DPR-Pemerintah Belum Sepakat Soal Power Wheeling di RUU EBET, Asosiasi: Infrastruktur Belum Memadai
Power wheeling adalah mekanisme yang memungkinkan pihak swasta atau Independent Power Producer (IPP) untuk menjual listrik secara langsung ke konsumen
Penulis: Danang Triatmojo
Editor: Malvyandie Haryadi
Laporan Wartawan Tribunnews.com, Danang Triatmojo
TRIBUNNEWS.COM, JAKARTA - Rapat pengambilan keputusan tingkat I RUU EBET (Energi Baru Energi Terbarukan) dalam Raker Komisi VII DPR RI dengan Menteri ESDM, pada hari ini Rabu (18/9/2024) dibatalkan. Hal ini karena pemerintah dan DPR belum sepakat soal skema power wheeling.

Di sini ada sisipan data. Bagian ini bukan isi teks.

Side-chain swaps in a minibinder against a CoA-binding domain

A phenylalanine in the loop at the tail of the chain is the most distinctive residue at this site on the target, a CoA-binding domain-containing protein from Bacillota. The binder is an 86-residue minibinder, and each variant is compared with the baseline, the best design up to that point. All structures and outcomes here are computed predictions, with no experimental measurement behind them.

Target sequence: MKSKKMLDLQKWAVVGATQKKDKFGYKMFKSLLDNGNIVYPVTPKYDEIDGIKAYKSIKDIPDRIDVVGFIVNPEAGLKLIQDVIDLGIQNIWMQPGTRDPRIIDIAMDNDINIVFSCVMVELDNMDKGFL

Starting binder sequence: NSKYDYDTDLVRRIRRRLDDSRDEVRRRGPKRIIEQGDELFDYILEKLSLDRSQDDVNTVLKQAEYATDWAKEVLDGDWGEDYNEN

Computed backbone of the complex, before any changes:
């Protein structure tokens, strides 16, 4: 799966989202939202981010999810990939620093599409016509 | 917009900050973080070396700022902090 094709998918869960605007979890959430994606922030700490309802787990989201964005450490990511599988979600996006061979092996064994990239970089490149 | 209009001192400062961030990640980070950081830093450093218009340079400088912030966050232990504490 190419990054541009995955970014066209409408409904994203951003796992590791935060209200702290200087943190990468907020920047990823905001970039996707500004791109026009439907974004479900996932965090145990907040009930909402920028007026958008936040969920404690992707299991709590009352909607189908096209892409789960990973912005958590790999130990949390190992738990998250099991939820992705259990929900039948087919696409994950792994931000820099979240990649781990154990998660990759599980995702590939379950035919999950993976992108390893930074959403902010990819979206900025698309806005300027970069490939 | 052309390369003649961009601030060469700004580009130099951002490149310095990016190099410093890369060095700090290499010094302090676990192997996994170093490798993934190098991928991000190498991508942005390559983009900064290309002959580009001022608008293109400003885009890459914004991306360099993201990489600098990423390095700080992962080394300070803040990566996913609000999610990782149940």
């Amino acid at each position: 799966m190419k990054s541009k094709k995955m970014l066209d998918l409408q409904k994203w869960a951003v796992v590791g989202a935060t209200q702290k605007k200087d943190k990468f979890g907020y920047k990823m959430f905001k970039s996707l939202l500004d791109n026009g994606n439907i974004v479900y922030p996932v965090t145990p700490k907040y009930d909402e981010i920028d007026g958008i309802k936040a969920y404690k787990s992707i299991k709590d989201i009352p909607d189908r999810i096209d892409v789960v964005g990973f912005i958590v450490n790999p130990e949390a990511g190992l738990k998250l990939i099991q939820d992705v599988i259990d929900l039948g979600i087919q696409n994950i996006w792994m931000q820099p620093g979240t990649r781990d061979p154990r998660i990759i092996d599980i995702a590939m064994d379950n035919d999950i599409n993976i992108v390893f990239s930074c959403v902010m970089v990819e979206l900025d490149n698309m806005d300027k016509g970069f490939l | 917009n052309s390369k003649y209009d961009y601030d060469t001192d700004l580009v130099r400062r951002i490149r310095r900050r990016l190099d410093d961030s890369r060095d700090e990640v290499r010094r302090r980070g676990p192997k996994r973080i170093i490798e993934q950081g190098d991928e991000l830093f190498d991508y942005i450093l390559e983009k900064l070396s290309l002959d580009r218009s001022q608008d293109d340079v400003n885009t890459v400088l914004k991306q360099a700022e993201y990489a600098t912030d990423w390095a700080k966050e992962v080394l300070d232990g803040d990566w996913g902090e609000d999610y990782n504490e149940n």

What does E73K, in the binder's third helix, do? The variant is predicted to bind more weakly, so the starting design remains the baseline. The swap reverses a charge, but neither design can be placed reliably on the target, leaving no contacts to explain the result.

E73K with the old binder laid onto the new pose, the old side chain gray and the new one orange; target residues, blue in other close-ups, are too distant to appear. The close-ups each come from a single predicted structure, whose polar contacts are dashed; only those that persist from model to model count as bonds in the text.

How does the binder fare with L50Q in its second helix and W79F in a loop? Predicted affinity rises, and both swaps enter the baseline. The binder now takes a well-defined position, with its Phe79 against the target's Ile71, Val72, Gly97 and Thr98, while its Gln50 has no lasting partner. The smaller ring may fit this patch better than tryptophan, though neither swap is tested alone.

Anggota Komisi VII DPR RI, Mulyanto, menjelaskan dengan pembatalan rapat pengambilan keputusan tingkat I hari ini, maka otomatis RUU EBET ini tidak dapat disahkan oleh DPR RI Periode 2019-2024.
Dia berharap dengan pembatalan ini pembahasan RUU EBET oleh DPR dan Pemerintah periode mendatang bisa semakin matang, terutama terkait norma power wheeling.
Sebagai informasi, power wheeling adalah mekanisme yang memungkinkan pihak swasta atau Independent Power Producer (IPP) untuk menjual listrik secara langsung kepada konsumen.
Dalam skema ini, pihak swasta dapat menggunakan jaringan transmisi dan distribusi milik PLN.
Ketua Umum Asosiasi Pengembang Pembangkit Listrik Tenaga Air (APPLTA) Zulfan Zahar menyatakan skema power wheeling belum layak diterapkan karena kondisi infrastruktur belum memadai di Indonesia.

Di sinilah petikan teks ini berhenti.